Halbstündlich aktualisieren die Nachrichten aus unserem kleinen Autoradio die Information über den Stand der Dinge auf der Castorstrecke. Es ist Dienstag, Punkt 17 Uhr, als wir erfahren,daß "bei Wendisch Evern 500 Demonstranten die Gleise besetzt halten" und "sich mehrere Aktivisten zwischen den Schienen einbetoniert haben". Ungeduldig akzeptieren wir die aufgezwungene Fahrtgeschwindigkeit. Mit unserem Kleinbus erreichen wir fünf endlich die Elbebrücke, und zeitgleich mit dem Sonnenuntergang entdecken wir erstmals das Sonnensymbol der "Freien Republik Wendland". Mehr und mehr Höfe, Felder und Straßen ziert das gelbe "X", Feldzeichen des Castorprotestes, Sinnbild des Widerstandes und Mahnung zugleich.

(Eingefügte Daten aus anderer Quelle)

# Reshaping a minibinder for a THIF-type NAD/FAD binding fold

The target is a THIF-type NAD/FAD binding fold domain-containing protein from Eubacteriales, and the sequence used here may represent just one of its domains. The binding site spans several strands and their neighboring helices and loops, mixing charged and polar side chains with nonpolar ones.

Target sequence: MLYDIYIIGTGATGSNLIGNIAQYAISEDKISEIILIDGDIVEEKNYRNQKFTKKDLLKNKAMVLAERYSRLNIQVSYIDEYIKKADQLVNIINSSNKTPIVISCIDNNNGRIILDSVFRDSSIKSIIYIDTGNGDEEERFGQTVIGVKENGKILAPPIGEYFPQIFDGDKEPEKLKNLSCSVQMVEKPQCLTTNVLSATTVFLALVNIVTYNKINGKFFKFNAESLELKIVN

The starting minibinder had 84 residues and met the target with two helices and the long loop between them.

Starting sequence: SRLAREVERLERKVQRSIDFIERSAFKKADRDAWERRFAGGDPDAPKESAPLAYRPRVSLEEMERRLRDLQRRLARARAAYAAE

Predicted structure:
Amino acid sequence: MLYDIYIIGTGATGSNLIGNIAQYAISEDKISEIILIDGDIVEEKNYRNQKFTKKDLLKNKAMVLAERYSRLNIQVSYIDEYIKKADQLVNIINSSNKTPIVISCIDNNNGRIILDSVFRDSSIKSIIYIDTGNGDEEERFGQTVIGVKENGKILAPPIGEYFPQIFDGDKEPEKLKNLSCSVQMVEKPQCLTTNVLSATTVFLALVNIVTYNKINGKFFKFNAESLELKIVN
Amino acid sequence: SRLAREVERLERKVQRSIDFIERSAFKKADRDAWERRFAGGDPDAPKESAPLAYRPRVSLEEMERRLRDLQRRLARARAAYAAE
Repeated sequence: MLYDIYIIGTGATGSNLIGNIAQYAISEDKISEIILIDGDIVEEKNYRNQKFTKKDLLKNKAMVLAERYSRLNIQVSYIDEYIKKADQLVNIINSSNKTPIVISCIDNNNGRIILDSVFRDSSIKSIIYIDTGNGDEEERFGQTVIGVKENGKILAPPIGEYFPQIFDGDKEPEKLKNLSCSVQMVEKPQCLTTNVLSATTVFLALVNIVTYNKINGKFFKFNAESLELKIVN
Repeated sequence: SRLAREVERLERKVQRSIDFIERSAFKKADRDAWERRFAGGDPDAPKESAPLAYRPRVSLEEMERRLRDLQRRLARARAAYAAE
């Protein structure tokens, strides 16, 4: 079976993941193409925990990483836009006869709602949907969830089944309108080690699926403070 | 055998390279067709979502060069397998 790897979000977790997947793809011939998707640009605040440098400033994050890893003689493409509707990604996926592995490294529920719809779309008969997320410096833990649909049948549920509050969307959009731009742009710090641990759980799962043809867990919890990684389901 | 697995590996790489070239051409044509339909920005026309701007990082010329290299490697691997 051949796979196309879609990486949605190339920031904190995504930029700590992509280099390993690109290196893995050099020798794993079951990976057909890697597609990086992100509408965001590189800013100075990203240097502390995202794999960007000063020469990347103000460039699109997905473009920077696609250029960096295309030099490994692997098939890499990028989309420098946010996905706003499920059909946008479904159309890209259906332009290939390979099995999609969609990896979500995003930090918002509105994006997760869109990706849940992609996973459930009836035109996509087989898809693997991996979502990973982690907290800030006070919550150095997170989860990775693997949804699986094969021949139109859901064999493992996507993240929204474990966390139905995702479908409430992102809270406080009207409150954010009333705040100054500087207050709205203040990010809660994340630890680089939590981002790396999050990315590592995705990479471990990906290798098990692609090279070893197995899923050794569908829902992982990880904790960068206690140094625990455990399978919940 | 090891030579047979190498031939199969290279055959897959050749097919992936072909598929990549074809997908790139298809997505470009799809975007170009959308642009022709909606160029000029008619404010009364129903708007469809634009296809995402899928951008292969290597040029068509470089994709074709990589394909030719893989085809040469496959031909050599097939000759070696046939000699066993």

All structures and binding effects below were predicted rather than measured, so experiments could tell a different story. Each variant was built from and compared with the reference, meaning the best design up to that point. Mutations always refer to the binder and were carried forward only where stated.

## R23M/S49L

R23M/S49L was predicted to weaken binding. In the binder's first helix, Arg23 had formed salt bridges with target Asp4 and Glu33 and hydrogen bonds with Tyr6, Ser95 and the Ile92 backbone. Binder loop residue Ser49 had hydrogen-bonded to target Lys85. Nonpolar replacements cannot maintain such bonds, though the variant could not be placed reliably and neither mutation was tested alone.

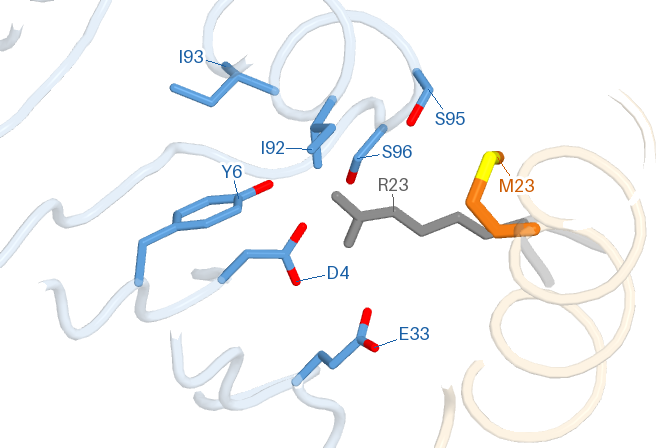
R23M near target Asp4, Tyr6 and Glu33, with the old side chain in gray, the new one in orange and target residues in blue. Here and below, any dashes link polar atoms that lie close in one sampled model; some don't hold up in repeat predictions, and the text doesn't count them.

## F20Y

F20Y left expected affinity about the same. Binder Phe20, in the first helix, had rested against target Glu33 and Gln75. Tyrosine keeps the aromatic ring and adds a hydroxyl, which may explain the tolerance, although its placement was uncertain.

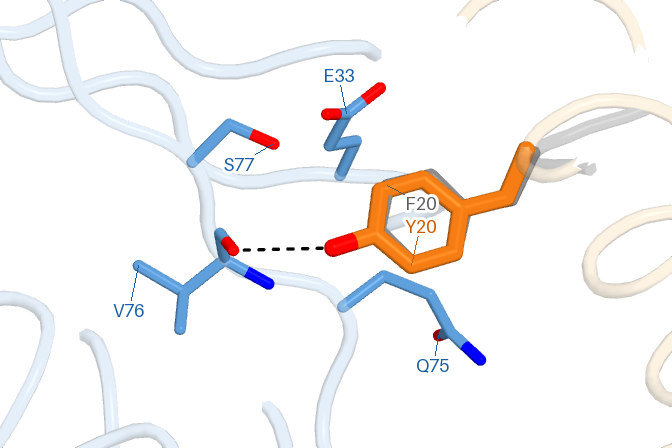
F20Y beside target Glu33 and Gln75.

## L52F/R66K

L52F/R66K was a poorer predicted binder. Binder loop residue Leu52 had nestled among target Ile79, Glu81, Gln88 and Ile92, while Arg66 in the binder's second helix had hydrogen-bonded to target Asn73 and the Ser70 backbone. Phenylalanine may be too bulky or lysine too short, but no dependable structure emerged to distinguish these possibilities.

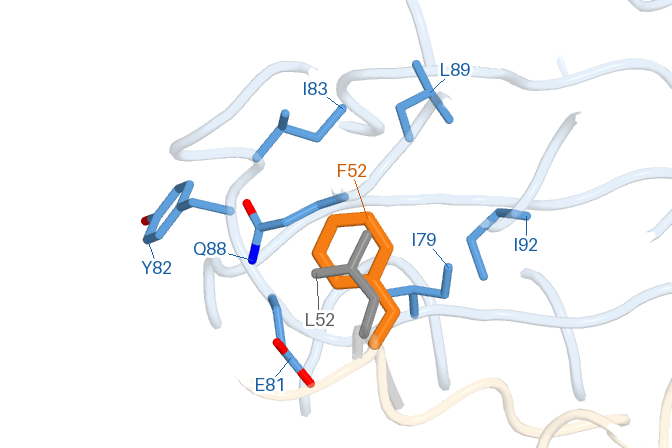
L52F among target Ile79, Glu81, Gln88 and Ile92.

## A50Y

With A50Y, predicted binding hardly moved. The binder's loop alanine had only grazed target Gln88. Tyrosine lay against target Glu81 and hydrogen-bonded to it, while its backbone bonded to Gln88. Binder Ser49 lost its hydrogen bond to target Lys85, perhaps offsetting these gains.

Als wollten sie uns zurufen: "Vorsicht, Gefahr! Radioaktivität!", werfen die Markierungen das Licht unserer Scheinwerfer zurück.

In Dannenberg, wo wir in den nächsten Stunden den umstrittenen Transport erwarten, empfangen uns mehrere Polizei-Hundertschaften, einer ebenso großen Zahl von Demonstranten gegenüber – darunter auch weitere Freunde. Wetter- und wasserwerferfest gekleidet ziehen wir in Richtung Bahnhof. An einer für den Transport entscheidenden Kreuzung verwehren starke Polizeikräfte den weiteren Weg. Dennoch ist die Stimmung vor Ort eher gelassen als gespannt. Die wenigen hundert Demonstranten, welche sich um drei Feuer scharen, sehen sich unbehelmten Polizisten gegenüber – freundlich die Lage diskutierend. Man könnte glauben, man sei Statist in einem Werbefilm der Polizei: "Protest ja, Gewalt nein" – unter dieser Losung warb die Polizei die letzten Wochen im gesamten Wendland.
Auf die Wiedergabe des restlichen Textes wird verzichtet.